カムの追加説明を続けます。(何で又カムかと言うと、エンジンを何回も下ろせないからです。)
上の図をを見ていただければ良くお分かり頂けるとお思いますが、卵型したこの形状とリフト量によって大幅に異なる性能のエンジンが組み立てられる訳ですが、各部のクリアランスによって数字通りにはバルブはリフトしません。
MD276カムのリフト量が仮に7.43mmであると、バルブリフトは9.14mmとなり1.3:1のロッカーを使用したときの計算では7.34×1.3=9.54mmとなりますが、タペット及びロッカーアームのクリアランスで約0.4mm減少している訳です。
そしてDWELL部分が大変重要でこの間はバルブは定期間ではありますが、最大リフトを続ける事になり、この間に最も多くの混合気を送り出すことが、大きく出力にかかわってきます。
大体カムの役割と、その仕事振りはお分かりいただけたと思いますが、では何故レース用カムではだめなのか?

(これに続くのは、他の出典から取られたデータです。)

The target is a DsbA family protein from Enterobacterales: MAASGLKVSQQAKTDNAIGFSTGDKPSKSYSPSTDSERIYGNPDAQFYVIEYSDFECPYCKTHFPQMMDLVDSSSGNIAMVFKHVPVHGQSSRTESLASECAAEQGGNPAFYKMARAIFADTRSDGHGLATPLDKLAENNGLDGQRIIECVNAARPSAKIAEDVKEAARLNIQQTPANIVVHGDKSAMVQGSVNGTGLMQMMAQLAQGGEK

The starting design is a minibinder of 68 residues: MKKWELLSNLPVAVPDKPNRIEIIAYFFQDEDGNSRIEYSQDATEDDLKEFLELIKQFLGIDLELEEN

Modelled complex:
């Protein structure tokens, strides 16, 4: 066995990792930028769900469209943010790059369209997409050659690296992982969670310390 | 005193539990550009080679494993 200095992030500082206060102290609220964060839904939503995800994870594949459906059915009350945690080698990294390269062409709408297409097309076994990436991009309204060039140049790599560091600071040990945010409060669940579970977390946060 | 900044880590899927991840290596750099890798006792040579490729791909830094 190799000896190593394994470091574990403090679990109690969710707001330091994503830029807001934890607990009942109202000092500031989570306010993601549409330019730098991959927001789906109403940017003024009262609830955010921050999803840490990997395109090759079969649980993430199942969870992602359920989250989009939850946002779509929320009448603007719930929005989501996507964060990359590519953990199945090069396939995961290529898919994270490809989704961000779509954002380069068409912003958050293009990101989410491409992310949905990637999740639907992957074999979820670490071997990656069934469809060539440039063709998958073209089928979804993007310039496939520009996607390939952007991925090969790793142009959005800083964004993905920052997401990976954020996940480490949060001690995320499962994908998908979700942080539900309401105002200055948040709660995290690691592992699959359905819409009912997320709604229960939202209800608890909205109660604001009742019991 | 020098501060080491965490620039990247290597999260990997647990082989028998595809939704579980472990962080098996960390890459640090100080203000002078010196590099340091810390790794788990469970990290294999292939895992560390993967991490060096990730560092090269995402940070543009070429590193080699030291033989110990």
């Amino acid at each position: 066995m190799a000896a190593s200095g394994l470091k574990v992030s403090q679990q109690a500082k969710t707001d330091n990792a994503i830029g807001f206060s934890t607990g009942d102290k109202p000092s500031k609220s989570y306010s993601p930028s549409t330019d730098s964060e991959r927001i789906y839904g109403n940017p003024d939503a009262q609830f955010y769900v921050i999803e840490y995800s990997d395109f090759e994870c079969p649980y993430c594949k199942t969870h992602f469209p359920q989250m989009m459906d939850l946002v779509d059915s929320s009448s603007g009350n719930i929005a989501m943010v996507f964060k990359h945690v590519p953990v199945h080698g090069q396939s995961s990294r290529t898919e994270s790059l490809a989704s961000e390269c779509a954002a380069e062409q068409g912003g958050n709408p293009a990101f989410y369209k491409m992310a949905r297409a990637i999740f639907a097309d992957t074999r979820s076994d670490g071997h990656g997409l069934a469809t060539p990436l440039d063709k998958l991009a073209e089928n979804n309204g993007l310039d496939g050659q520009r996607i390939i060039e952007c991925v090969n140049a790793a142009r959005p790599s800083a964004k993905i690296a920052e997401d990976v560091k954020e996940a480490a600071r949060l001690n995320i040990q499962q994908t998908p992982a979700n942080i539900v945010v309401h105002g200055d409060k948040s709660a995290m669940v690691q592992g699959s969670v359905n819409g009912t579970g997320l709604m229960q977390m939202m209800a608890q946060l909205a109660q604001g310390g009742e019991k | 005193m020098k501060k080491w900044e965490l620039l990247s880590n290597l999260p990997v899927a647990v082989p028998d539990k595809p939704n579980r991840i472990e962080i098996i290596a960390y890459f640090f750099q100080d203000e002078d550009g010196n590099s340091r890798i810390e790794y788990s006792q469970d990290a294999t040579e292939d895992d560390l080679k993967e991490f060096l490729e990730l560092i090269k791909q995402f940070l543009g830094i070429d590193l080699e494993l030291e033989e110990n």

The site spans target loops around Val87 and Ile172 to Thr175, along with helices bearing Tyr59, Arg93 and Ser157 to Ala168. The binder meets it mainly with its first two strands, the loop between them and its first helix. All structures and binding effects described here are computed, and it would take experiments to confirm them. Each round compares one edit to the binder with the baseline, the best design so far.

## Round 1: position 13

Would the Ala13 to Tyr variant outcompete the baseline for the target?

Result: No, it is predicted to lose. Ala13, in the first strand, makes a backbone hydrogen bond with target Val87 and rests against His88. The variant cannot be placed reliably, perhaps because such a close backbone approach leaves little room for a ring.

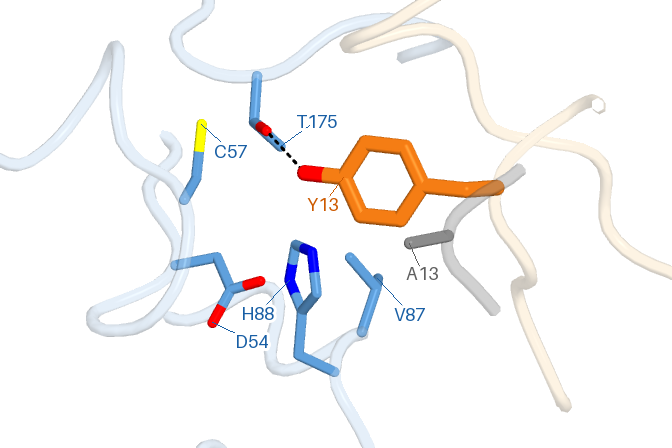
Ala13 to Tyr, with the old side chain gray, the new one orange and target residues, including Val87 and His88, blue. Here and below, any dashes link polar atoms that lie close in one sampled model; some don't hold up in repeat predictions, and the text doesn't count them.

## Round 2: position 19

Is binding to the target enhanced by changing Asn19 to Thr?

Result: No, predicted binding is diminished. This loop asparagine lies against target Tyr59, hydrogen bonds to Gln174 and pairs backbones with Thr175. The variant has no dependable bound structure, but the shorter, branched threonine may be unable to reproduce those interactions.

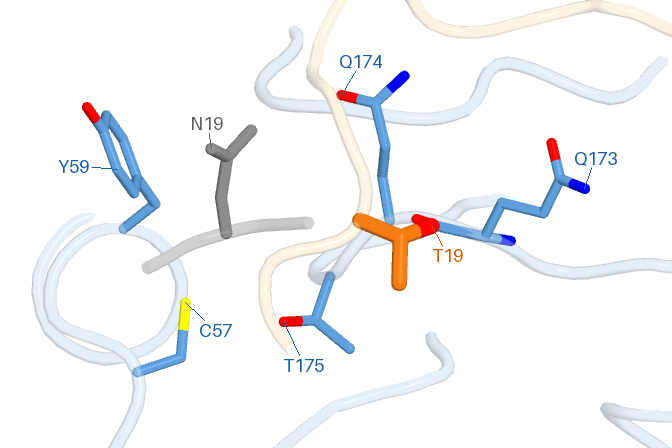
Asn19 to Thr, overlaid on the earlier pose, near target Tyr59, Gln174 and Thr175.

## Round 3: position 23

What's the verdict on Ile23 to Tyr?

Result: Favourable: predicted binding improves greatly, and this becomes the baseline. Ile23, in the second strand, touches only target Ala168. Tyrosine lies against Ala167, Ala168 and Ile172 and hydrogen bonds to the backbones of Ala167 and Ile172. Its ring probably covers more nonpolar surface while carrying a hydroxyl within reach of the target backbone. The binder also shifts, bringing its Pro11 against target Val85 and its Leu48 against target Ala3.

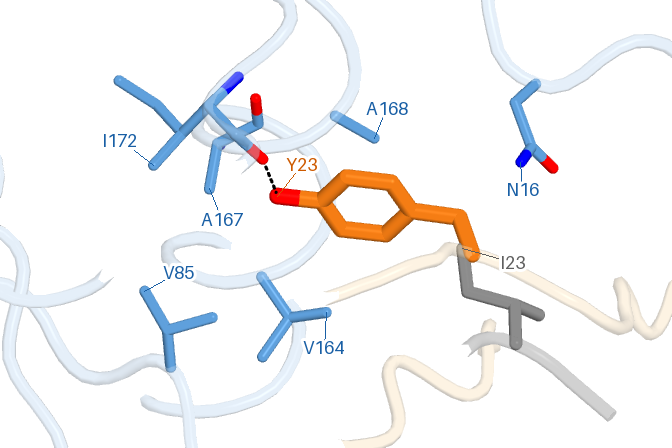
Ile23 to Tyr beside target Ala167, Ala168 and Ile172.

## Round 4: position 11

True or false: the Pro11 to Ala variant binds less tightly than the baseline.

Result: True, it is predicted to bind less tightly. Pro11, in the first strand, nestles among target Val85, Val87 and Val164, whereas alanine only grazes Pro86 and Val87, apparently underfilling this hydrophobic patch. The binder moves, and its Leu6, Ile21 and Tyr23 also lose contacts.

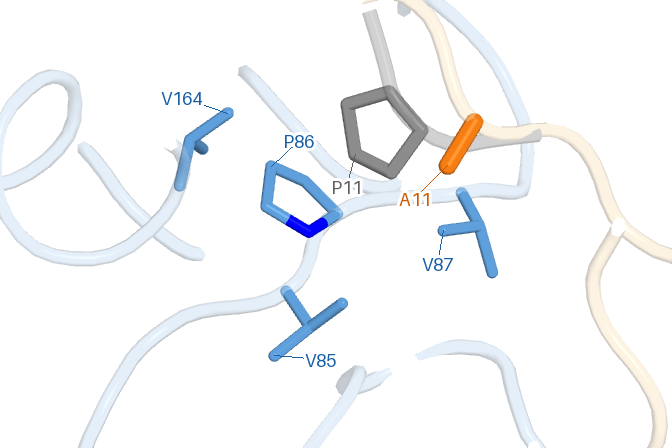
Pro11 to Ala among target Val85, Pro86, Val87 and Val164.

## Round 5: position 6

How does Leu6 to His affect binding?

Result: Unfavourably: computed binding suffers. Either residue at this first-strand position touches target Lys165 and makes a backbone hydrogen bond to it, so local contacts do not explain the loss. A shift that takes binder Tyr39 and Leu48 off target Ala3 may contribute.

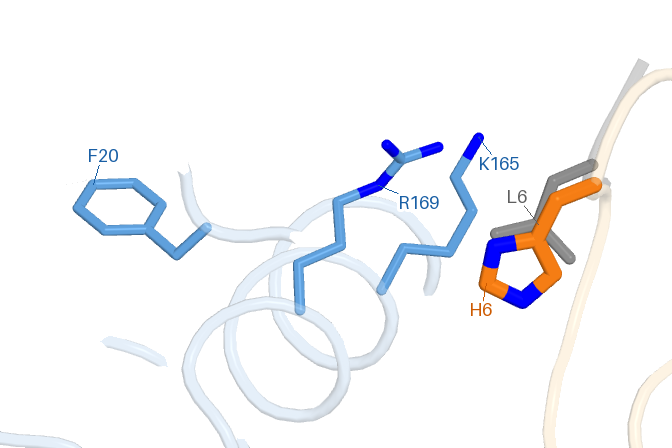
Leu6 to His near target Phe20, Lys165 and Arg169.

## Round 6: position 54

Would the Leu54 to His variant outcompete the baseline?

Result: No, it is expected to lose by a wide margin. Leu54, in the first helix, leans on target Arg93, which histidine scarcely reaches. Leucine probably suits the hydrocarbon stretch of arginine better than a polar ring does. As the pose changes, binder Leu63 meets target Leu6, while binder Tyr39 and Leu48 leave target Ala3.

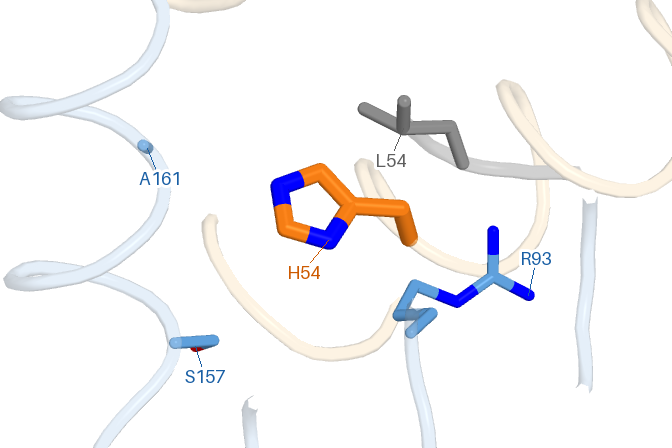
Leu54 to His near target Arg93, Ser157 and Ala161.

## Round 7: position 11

という疑問をお持ちの方の為に説明すると、低回転では、バルブリフト量とその開閉時間が大き過ぎると、安定したアイドリングと、低速トルクが大幅に実用回転範囲で低下してしまい、常時3500〜4000回転以上をキープしていないと走行出来ない事になってしまうのです。低回転で多すぎる混合気はかえって出力が出なくなってしまうのです。
そして、それでも何でだと言われる方は熱しょう工学もう一度大学受験して、どこかの理工学部で学んでください。
と言ってはミニ1000は数年動かなくなってしまうので、まったく簡単な説明ですが、低回転時に混合気が過大では、ピストンスピードの1行程中に全てが正しく爆発しきれなくなってしますのです。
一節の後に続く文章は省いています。